◆ **Exercise directions**: Find the word "peptidase" below. Copy each line that has it.

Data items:
• • •

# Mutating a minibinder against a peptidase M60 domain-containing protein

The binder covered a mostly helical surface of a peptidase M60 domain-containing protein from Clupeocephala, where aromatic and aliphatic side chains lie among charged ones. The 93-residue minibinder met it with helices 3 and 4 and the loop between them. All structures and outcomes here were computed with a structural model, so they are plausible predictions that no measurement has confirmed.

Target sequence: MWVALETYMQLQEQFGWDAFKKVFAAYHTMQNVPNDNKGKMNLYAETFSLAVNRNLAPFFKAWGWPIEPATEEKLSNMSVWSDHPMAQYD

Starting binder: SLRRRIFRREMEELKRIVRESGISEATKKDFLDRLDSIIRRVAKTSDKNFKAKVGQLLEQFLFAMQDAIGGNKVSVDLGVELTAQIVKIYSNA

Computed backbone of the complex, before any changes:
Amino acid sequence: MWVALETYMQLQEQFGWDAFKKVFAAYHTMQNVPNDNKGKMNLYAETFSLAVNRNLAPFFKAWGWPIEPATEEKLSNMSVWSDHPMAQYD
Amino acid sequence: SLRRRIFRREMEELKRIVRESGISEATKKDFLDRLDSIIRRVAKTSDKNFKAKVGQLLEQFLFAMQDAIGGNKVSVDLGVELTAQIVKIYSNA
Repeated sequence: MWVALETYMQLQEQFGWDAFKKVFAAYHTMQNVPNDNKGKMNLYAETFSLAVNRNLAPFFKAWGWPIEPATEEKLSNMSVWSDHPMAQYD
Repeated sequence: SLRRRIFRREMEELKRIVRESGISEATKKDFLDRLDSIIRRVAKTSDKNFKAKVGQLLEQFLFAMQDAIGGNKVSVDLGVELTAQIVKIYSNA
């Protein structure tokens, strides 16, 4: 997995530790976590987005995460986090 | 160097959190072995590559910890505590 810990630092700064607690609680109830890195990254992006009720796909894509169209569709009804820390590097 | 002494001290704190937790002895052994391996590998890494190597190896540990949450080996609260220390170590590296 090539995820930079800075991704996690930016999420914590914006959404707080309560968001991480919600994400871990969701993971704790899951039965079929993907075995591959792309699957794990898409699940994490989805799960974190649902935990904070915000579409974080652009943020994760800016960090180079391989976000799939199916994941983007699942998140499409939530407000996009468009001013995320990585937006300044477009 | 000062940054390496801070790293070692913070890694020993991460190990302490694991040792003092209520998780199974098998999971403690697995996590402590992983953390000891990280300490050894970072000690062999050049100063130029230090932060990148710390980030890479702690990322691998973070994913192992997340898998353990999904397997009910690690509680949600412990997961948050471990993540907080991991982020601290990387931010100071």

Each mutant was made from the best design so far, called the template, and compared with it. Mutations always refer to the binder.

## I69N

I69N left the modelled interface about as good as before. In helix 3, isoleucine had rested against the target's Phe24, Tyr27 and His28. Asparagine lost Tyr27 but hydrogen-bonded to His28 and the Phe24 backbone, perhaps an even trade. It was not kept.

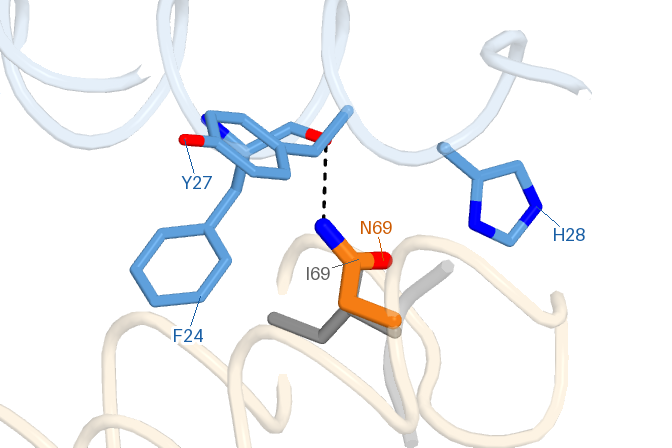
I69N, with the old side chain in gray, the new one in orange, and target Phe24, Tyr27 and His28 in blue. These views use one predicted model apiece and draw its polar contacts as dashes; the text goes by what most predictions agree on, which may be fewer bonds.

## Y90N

• • •

◆ **Expected answer**:
# Mutating a minibinder against a peptidase M60 domain-containing protein
The binder covered a mostly helical surface of a peptidase M60 domain-containing protein from Clupeocephala, where aromatic and aliphatic side chains lie among charged ones. The 93-residue minibinder met it with helices 3 and 4 and the loop between them. All structures and outcomes here were computed with a structural model, so they are plausible predictions that no measurement has confirmed.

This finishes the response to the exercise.